Payroll connectivity API firm Pinwheel says it’s preparing to expand after raising $50 million in a Series B funding round.

The New York-based firm announced the funding in a news release Tuesday (Jan. 18), saying it would use the money to triple its headcount to 180 workers, focusing on engineering roles. This will allow Pinwheel to continue work on its early wage access (EWA) efforts and explore new areas like tax preparation.

Pinwheel says its mission is “to help create a fairer financial system by providing an API that makes it easy for businesses to securely connect payroll accounts to their applications with consumer permission.”

Read also: MX Joins Forces with Pinwheel on Payroll Connectivity, Income Verification

This can help financial institutions provide equal access to services for everyone, including the bulk of Americans considered “financially unhealthy,” the firm said.

Among the tools offered by Pinwheel is real-time data about income that can be used to enable things like EWA, in which a person can get money as soon as they’ve earned in instead of having to wait for a paycheck.

“I’m particularly passionate about addressing the vicious cycle of paycheck-to-paycheck-living that plagues almost 80% of people in the United States, by developing products that will power EWA and dynamic lending opportunities,” said Kurtis Lin, co-founder and CEO of Pinwheel.

“I look forward to a world where people are proactively offered new terms of payment for a personal loan should they lose their job, or earlier access to their paycheck in a time of crisis instead of facing payday loan sharks.”
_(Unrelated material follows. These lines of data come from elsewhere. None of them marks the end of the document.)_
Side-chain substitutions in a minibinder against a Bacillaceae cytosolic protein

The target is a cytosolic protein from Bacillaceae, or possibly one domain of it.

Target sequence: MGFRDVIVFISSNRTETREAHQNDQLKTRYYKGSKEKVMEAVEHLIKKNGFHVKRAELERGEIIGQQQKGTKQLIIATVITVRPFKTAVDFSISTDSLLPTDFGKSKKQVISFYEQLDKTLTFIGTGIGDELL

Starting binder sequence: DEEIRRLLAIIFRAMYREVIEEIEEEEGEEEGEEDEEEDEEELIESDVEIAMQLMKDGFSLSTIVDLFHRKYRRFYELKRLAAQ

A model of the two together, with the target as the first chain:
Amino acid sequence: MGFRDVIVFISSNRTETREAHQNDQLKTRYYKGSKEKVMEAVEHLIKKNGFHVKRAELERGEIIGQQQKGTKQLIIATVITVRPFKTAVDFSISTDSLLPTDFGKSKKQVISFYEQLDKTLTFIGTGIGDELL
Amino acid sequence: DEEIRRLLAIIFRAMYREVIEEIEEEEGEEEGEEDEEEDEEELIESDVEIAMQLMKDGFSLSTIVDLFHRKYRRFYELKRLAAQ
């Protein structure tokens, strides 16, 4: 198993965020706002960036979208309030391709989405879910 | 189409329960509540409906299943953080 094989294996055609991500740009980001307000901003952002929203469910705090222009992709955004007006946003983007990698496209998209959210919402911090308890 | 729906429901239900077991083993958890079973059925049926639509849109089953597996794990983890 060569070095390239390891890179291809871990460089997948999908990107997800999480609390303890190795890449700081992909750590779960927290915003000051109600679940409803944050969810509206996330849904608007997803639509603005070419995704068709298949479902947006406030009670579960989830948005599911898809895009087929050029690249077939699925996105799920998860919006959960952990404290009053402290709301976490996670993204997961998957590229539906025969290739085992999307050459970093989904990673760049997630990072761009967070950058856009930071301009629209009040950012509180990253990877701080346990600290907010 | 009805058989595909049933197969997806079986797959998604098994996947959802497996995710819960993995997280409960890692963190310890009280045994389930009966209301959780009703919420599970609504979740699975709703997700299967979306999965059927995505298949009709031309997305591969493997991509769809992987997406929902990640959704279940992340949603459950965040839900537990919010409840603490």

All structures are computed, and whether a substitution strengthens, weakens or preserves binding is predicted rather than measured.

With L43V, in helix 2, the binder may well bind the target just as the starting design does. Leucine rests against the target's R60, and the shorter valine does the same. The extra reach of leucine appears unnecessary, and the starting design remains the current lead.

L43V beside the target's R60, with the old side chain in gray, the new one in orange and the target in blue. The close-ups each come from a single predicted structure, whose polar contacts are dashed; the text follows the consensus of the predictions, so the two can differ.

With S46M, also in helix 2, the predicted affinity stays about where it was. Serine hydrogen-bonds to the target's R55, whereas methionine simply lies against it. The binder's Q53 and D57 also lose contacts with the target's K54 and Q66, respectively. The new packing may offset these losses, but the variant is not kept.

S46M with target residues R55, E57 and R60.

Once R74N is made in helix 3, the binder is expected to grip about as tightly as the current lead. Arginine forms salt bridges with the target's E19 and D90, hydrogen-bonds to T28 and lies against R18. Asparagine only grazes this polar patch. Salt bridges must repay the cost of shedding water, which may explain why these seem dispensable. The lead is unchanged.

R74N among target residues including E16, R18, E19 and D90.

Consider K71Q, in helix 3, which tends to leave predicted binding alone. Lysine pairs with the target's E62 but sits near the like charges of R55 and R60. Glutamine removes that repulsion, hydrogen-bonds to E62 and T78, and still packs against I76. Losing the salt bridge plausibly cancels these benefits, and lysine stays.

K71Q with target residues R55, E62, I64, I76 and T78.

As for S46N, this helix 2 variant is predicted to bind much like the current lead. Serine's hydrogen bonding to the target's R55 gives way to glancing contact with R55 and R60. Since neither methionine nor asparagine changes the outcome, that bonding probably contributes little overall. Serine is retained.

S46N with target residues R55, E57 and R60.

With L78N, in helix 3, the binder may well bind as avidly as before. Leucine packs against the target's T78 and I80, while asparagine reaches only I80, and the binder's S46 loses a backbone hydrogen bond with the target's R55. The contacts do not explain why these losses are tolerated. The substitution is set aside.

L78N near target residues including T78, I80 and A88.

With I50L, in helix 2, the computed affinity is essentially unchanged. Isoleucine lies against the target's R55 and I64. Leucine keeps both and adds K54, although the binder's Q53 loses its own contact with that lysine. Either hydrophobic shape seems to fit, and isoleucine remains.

The funding round was led GGV Capital, along with returning investors Coatue, First Round Capital, and Upfront Ventures, plus new investors that included AMEX Ventures, Indeed, Kraken Ventures and Franklin Templeton.

Last year, Pinwheel collaborated with the financial data platform MX to offer customs expanded coverage of income verification, improved financial guidance and better underwriting models for stronger lending decisions.